● WHAT TO PRODUCE
Reproduce word for word, from the entries below, the line with "User: The target", the line with "This is the", and every line between them, and nothing more.

● AVAILABLE RECORDS
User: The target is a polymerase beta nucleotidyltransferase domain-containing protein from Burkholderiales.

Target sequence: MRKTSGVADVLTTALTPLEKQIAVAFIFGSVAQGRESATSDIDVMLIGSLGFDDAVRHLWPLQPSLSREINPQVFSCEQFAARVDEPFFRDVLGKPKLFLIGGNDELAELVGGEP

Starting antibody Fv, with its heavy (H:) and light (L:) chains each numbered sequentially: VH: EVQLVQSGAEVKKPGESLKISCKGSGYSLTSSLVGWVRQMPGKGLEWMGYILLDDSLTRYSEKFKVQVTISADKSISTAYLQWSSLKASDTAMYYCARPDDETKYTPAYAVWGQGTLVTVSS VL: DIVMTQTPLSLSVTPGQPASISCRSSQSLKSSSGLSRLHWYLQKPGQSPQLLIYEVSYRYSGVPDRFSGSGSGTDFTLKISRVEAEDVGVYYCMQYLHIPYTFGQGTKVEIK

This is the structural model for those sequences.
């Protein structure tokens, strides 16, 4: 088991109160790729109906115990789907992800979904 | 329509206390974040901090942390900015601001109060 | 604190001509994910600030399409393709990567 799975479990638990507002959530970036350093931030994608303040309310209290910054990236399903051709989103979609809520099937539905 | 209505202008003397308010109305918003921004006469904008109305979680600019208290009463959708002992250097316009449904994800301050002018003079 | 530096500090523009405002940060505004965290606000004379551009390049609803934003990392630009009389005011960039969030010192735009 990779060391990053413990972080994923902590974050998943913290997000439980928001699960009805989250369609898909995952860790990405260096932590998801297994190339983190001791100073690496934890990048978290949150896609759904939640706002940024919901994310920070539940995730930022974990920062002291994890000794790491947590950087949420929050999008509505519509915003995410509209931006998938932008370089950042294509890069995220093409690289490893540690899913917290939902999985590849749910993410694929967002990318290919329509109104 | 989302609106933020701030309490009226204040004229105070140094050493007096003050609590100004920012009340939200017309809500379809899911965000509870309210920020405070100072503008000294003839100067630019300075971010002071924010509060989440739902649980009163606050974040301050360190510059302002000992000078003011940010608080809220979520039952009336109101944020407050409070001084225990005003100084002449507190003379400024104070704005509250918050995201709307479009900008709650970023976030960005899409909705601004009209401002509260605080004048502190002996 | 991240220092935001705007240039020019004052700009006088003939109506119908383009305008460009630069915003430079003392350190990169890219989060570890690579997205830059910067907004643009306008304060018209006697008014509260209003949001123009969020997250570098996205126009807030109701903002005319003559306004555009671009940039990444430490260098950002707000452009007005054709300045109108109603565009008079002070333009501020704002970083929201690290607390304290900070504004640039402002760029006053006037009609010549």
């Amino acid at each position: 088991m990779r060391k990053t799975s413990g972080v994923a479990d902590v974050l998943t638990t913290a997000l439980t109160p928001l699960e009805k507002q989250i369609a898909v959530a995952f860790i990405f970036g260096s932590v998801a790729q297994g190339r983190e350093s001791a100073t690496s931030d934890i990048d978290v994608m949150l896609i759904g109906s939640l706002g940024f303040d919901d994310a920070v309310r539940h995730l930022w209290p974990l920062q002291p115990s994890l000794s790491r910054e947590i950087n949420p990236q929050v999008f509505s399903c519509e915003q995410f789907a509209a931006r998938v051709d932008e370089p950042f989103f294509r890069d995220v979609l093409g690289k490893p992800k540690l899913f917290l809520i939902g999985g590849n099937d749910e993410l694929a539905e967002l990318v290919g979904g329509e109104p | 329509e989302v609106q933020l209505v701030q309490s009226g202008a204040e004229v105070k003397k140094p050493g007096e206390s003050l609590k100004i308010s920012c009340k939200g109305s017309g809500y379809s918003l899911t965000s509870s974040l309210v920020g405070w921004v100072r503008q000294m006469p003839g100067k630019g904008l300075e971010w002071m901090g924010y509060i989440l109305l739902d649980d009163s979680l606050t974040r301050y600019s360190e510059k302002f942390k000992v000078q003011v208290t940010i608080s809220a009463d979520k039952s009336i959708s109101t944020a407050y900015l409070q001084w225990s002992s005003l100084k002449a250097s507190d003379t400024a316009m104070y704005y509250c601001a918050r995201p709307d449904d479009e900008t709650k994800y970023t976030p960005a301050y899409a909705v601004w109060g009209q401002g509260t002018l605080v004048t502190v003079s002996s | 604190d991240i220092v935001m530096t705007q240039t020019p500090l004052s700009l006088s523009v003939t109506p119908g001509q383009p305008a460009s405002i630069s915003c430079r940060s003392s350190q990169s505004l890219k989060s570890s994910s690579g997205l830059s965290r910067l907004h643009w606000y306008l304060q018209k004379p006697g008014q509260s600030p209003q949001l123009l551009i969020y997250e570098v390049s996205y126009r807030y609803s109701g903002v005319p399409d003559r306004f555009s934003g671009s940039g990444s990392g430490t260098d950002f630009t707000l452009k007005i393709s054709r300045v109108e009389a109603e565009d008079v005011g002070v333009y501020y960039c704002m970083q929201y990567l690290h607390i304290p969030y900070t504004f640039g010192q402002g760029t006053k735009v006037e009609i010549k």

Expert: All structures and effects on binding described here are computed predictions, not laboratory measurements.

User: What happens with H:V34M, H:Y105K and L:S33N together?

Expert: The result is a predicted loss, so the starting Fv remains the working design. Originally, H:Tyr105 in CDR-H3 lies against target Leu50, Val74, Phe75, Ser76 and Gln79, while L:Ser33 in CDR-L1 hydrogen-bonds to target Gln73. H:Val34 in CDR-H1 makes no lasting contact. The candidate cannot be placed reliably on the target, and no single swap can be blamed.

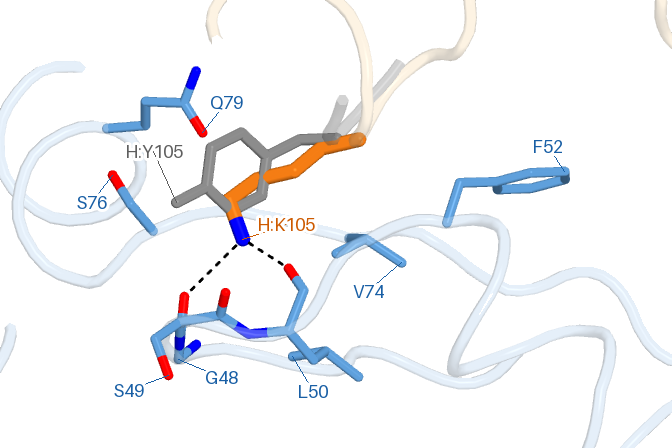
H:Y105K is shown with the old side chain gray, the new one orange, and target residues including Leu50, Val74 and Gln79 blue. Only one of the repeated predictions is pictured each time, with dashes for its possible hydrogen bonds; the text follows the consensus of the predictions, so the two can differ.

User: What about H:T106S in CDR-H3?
==
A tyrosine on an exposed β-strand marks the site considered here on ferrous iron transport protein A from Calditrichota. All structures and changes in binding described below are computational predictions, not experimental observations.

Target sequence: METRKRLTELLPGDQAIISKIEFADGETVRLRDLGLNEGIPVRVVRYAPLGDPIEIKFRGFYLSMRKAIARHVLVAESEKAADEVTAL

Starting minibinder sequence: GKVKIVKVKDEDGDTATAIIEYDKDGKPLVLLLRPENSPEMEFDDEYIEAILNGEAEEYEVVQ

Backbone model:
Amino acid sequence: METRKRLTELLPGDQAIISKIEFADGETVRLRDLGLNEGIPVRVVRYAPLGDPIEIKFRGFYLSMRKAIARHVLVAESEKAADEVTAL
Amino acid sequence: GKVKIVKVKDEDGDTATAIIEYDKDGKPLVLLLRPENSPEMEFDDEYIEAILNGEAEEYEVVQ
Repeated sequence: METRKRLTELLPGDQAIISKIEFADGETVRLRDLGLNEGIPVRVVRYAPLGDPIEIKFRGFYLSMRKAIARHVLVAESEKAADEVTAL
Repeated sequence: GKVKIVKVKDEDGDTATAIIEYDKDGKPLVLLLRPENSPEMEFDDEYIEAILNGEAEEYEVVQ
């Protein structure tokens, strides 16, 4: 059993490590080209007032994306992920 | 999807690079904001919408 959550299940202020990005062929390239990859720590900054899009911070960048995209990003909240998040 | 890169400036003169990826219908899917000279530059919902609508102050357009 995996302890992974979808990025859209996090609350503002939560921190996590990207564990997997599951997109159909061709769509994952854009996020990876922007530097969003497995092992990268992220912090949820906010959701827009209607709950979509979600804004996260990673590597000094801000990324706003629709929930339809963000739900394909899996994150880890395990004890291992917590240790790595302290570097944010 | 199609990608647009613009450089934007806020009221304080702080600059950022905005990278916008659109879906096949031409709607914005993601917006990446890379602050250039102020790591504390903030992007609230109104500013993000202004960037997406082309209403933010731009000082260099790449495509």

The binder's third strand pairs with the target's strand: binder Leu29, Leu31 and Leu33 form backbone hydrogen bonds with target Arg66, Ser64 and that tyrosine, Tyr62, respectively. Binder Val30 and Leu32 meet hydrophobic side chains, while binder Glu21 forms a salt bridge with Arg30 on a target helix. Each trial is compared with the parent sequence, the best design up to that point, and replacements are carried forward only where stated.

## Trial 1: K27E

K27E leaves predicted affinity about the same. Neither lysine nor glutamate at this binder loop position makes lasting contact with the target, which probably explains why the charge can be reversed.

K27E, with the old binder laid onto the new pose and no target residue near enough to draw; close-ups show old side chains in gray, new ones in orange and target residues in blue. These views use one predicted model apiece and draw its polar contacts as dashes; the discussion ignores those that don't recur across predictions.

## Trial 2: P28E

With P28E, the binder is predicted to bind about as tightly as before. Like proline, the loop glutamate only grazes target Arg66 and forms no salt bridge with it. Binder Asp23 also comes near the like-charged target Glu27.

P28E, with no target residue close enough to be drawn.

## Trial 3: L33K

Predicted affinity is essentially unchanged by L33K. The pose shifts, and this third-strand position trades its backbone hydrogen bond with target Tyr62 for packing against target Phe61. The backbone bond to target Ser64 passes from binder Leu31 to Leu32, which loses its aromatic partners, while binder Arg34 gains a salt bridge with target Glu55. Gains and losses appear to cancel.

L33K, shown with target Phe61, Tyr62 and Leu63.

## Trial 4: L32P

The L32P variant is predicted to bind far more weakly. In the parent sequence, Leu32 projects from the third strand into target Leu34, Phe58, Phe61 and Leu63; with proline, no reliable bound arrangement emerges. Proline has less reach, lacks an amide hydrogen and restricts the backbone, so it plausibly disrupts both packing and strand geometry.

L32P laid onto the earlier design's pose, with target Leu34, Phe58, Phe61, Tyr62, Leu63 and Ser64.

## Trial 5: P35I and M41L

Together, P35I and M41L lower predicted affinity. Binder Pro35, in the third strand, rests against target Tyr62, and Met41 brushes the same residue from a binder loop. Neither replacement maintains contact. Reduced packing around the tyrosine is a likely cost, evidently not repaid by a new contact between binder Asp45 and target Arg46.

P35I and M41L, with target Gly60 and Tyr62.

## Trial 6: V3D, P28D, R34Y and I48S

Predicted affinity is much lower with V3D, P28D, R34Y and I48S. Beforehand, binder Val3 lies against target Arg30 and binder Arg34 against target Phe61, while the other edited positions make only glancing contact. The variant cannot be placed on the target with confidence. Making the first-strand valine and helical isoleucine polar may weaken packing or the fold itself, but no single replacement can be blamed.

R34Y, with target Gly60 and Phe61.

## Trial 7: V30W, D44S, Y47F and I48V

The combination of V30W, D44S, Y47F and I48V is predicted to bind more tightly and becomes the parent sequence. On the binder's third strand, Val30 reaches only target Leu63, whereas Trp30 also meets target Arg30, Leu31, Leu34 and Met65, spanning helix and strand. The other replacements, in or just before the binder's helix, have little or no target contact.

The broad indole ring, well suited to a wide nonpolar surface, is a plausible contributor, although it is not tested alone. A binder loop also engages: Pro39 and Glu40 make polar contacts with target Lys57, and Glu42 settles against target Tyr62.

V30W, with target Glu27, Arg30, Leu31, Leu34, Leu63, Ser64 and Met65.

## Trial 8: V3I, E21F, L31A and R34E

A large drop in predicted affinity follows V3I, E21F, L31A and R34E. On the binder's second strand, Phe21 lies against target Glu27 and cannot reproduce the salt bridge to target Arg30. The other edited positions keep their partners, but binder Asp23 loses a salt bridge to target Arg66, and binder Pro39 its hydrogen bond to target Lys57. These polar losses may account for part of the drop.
...
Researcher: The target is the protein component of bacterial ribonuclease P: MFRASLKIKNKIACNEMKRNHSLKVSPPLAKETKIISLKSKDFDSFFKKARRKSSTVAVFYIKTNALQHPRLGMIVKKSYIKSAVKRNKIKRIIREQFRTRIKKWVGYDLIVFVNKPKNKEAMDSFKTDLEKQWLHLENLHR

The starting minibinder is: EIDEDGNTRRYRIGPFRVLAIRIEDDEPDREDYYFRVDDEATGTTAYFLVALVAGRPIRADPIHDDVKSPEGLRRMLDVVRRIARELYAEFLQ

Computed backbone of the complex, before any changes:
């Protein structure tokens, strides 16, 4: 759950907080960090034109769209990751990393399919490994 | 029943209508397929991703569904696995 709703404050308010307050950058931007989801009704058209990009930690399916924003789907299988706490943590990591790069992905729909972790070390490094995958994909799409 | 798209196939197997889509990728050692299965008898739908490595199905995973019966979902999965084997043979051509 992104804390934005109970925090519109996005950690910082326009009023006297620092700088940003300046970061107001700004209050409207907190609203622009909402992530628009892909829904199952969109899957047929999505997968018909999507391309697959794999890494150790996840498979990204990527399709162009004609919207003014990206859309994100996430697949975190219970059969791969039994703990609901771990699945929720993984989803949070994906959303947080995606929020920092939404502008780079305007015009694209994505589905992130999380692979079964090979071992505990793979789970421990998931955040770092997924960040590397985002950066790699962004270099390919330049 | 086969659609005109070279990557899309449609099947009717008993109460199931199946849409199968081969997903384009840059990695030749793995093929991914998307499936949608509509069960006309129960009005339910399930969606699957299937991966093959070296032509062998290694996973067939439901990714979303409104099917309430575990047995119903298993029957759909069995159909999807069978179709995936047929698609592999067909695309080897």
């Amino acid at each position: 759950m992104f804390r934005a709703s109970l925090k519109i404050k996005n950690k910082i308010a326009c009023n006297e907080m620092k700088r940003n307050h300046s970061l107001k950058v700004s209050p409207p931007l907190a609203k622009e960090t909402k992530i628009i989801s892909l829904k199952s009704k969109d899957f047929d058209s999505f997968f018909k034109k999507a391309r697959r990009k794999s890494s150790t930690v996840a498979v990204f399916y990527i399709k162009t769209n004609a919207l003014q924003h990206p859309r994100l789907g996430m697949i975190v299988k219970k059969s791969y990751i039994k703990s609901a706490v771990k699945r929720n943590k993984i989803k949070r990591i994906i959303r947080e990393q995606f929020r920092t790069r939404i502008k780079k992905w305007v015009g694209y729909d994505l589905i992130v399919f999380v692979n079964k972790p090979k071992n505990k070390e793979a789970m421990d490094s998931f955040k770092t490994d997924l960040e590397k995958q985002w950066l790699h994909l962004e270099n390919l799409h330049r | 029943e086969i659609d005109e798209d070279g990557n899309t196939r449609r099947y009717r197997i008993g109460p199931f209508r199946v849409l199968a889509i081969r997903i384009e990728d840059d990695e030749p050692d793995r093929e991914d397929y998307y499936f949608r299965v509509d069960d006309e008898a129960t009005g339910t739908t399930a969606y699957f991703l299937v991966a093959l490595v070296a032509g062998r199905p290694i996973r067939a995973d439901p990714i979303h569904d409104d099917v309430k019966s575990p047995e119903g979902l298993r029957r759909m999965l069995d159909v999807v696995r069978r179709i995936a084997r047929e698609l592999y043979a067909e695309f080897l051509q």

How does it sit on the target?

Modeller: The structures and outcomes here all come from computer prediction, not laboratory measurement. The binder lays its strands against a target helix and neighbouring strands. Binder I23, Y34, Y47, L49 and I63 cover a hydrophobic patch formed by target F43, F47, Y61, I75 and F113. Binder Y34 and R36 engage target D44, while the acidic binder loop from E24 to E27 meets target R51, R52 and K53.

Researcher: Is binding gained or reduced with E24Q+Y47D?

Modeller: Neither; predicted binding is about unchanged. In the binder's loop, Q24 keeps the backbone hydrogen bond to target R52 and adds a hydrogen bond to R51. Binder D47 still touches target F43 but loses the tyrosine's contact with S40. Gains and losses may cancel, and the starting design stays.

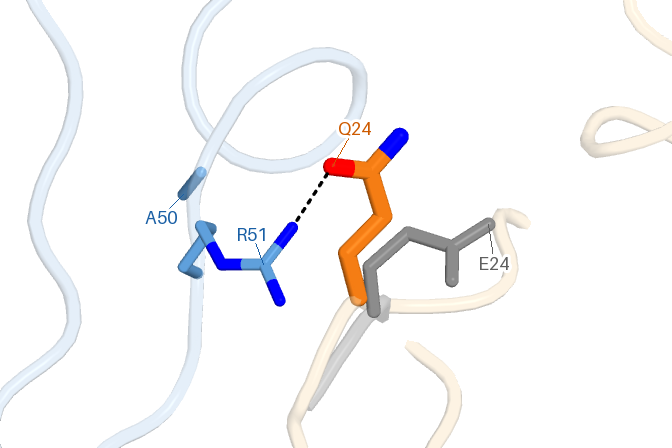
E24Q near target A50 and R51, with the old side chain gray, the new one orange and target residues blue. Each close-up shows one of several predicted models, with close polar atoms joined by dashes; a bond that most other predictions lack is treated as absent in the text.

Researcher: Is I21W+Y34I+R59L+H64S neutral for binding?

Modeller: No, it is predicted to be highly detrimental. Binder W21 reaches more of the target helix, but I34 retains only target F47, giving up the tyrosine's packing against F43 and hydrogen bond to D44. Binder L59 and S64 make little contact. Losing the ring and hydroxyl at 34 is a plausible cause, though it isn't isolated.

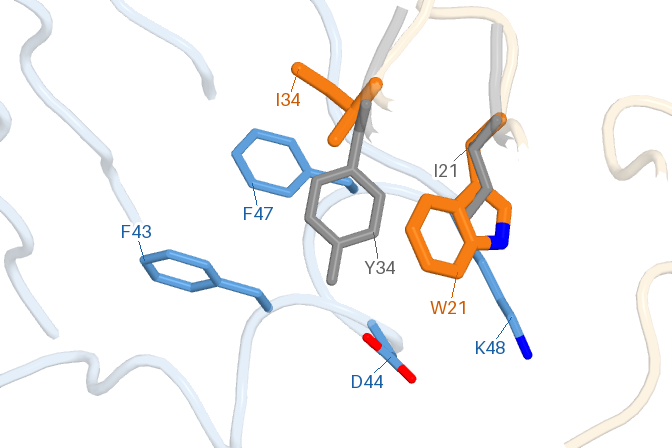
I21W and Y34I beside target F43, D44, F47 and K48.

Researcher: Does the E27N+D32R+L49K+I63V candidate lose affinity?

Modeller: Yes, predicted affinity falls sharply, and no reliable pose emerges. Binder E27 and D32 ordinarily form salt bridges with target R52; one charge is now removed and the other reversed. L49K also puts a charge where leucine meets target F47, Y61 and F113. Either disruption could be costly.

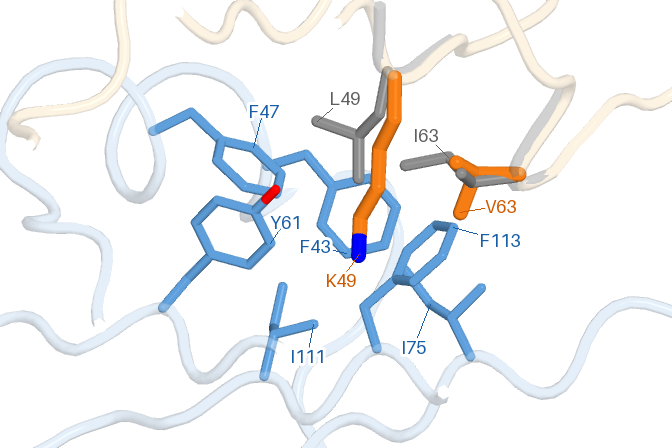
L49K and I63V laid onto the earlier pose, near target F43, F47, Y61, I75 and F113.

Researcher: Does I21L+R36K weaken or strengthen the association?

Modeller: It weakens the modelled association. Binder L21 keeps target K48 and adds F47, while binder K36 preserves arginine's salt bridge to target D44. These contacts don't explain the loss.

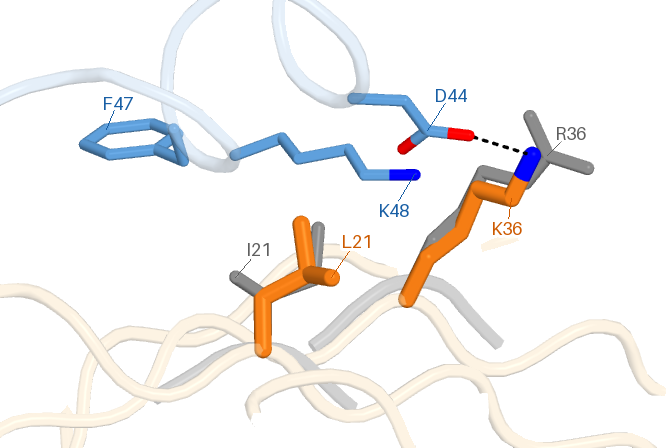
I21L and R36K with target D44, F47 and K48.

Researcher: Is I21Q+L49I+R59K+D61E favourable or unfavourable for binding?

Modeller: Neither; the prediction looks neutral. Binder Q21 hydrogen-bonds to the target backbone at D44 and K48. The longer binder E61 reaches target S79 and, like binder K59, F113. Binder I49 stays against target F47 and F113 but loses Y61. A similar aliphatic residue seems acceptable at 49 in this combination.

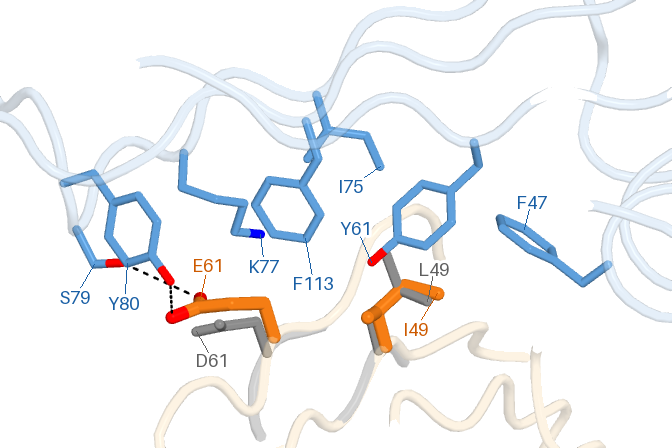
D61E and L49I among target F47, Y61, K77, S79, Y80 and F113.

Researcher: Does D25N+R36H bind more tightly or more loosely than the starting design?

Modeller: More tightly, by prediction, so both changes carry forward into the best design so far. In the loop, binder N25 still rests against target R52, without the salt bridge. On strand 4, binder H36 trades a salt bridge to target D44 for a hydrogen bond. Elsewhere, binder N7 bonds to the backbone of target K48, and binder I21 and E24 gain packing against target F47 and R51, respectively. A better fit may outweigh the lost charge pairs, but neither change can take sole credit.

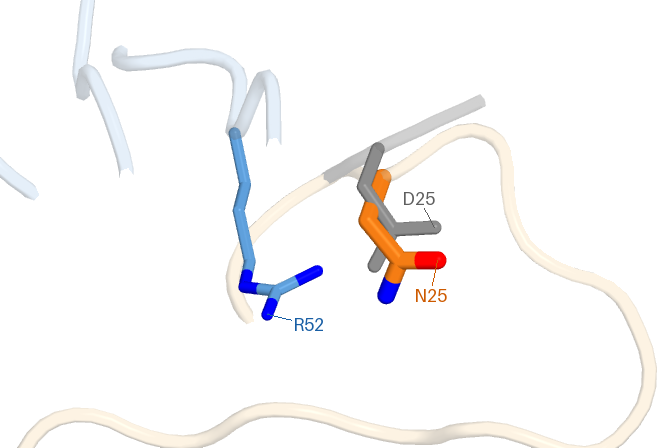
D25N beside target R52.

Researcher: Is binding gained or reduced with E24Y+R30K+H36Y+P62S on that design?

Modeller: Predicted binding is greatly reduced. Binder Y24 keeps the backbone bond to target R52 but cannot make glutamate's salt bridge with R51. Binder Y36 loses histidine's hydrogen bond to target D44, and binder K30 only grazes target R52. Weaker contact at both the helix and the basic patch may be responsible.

● RESULT OF THIS TASK
User: The target is a polymerase beta nucleotidyltransferase domain-containing protein from Burkholderiales.

Target sequence: MRKTSGVADVLTTALTPLEKQIAVAFIFGSVAQGRESATSDIDVMLIGSLGFDDAVRHLWPLQPSLSREINPQVFSCEQFAARVDEPFFRDVLGKPKLFLIGGNDELAELVGGEP

Starting antibody Fv, with its heavy (H:) and light (L:) chains each numbered sequentially: VH: EVQLVQSGAEVKKPGESLKISCKGSGYSLTSSLVGWVRQMPGKGLEWMGYILLDDSLTRYSEKFKVQVTISADKSISTAYLQWSSLKASDTAMYYCARPDDETKYTPAYAVWGQGTLVTVSS VL: DIVMTQTPLSLSVTPGQPASISCRSSQSLKSSSGLSRLHWYLQKPGQSPQLLIYEVSYRYSGVPDRFSGSGSGTDFTLKISRVEAEDVGVYYCMQYLHIPYTFGQGTKVEIK

This is the structural model for those sequences.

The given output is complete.